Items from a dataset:
-- -- --

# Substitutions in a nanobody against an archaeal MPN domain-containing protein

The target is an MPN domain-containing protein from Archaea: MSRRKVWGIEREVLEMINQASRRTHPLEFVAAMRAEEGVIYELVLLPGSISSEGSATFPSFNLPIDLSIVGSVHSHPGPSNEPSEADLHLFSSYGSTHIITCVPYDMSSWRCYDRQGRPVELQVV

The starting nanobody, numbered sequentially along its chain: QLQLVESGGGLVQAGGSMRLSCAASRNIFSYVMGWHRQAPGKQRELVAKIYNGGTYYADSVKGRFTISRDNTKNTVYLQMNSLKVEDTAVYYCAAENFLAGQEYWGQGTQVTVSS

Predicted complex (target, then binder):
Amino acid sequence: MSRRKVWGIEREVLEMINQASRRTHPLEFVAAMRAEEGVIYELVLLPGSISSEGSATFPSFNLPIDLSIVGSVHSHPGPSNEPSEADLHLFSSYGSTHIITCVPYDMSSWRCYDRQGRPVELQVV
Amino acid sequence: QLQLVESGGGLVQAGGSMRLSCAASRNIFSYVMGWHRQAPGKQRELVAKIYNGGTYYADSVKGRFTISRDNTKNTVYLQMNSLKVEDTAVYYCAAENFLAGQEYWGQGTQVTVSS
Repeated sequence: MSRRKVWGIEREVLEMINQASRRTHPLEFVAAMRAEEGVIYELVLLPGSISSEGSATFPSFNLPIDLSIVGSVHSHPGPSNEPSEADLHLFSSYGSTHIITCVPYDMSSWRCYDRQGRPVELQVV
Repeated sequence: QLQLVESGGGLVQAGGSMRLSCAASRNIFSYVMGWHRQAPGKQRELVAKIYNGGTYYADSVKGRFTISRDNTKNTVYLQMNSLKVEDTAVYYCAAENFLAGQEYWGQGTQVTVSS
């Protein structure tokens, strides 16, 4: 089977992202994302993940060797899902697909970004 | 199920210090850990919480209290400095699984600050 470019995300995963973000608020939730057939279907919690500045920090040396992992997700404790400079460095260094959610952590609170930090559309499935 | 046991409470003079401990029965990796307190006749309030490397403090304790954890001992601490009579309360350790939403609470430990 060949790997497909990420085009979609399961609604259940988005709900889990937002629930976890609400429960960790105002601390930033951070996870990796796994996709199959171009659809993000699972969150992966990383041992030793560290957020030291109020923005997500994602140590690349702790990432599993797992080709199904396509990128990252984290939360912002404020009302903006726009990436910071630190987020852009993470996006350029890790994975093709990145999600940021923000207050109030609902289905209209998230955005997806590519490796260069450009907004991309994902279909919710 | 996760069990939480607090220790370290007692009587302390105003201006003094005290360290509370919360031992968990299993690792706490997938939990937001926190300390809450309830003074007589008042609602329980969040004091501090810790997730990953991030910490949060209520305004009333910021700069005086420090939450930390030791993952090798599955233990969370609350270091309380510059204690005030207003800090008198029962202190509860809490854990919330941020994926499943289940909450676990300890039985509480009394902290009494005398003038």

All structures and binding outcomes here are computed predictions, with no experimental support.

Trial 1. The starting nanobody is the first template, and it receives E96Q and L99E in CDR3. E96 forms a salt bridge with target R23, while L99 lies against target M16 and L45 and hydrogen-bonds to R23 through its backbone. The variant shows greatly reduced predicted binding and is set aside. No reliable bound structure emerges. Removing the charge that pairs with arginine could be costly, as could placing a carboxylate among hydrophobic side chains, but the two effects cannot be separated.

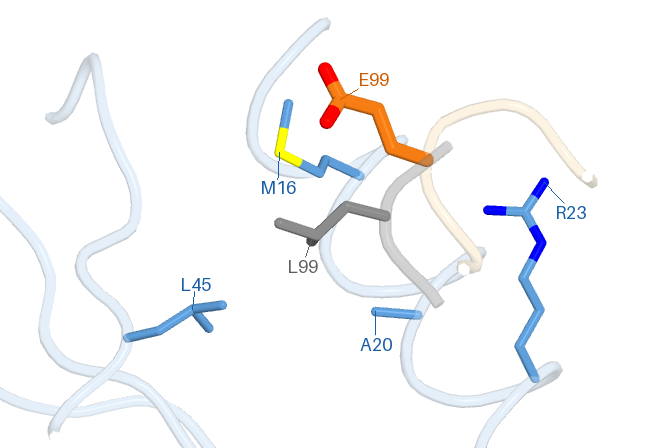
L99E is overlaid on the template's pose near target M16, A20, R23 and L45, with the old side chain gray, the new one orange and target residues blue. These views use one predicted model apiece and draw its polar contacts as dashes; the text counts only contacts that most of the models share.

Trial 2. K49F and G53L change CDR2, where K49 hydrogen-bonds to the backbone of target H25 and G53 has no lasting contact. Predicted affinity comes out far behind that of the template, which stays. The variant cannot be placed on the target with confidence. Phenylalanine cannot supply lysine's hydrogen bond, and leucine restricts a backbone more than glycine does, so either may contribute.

-- -- --

An exact copy of the records above is wanted, with the pictures omitted.

→ THE ANSWER:
# Substitutions in a nanobody against an archaeal MPN domain-containing protein

The target is an MPN domain-containing protein from Archaea: MSRRKVWGIEREVLEMINQASRRTHPLEFVAAMRAEEGVIYELVLLPGSISSEGSATFPSFNLPIDLSIVGSVHSHPGPSNEPSEADLHLFSSYGSTHIITCVPYDMSSWRCYDRQGRPVELQVV

The starting nanobody, numbered sequentially along its chain: QLQLVESGGGLVQAGGSMRLSCAASRNIFSYVMGWHRQAPGKQRELVAKIYNGGTYYADSVKGRFTISRDNTKNTVYLQMNSLKVEDTAVYYCAAENFLAGQEYWGQGTQVTVSS

Predicted complex (target, then binder):
Amino acid sequence: MSRRKVWGIEREVLEMINQASRRTHPLEFVAAMRAEEGVIYELVLLPGSISSEGSATFPSFNLPIDLSIVGSVHSHPGPSNEPSEADLHLFSSYGSTHIITCVPYDMSSWRCYDRQGRPVELQVV
Amino acid sequence: QLQLVESGGGLVQAGGSMRLSCAASRNIFSYVMGWHRQAPGKQRELVAKIYNGGTYYADSVKGRFTISRDNTKNTVYLQMNSLKVEDTAVYYCAAENFLAGQEYWGQGTQVTVSS
Repeated sequence: MSRRKVWGIEREVLEMINQASRRTHPLEFVAAMRAEEGVIYELVLLPGSISSEGSATFPSFNLPIDLSIVGSVHSHPGPSNEPSEADLHLFSSYGSTHIITCVPYDMSSWRCYDRQGRPVELQVV
Repeated sequence: QLQLVESGGGLVQAGGSMRLSCAASRNIFSYVMGWHRQAPGKQRELVAKIYNGGTYYADSVKGRFTISRDNTKNTVYLQMNSLKVEDTAVYYCAAENFLAGQEYWGQGTQVTVSS
């Protein structure tokens, strides 16, 4: 089977992202994302993940060797899902697909970004 | 199920210090850990919480209290400095699984600050 470019995300995963973000608020939730057939279907919690500045920090040396992992997700404790400079460095260094959610952590609170930090559309499935 | 046991409470003079401990029965990796307190006749309030490397403090304790954890001992601490009579309360350790939403609470430990 060949790997497909990420085009979609399961609604259940988005709900889990937002629930976890609400429960960790105002601390930033951070996870990796796994996709199959171009659809993000699972969150992966990383041992030793560290957020030291109020923005997500994602140590690349702790990432599993797992080709199904396509990128990252984290939360912002404020009302903006726009990436910071630190987020852009993470996006350029890790994975093709990145999600940021923000207050109030609902289905209209998230955005997806590519490796260069450009907004991309994902279909919710 | 996760069990939480607090220790370290007692009587302390105003201006003094005290360290509370919360031992968990299993690792706490997938939990937001926190300390809450309830003074007589008042609602329980969040004091501090810790997730990953991030910490949060209520305004009333910021700069005086420090939450930390030791993952090798599955233990969370609350270091309380510059204690005030207003800090008198029962202190509860809490854990919330941020994926499943289940909450676990300890039985509480009394902290009494005398003038």

All structures and binding outcomes here are computed predictions, with no experimental support.

Trial 1. The starting nanobody is the first template, and it receives E96Q and L99E in CDR3. E96 forms a salt bridge with target R23, while L99 lies against target M16 and L45 and hydrogen-bonds to R23 through its backbone. The variant shows greatly reduced predicted binding and is set aside. No reliable bound structure emerges. Removing the charge that pairs with arginine could be costly, as could placing a carboxylate among hydrophobic side chains, but the two effects cannot be separated.

L99E is overlaid on the template's pose near target M16, A20, R23 and L45, with the old side chain gray, the new one orange and target residues blue. These views use one predicted model apiece and draw its polar contacts as dashes; the text counts only contacts that most of the models share.

Trial 2. K49F and G53L change CDR2, where K49 hydrogen-bonds to the backbone of target H25 and G53 has no lasting contact. Predicted affinity comes out far behind that of the template, which stays. The variant cannot be placed on the target with confidence. Phenylalanine cannot supply lysine's hydrogen bond, and leucine restricts a backbone more than glycine does, so either may contribute.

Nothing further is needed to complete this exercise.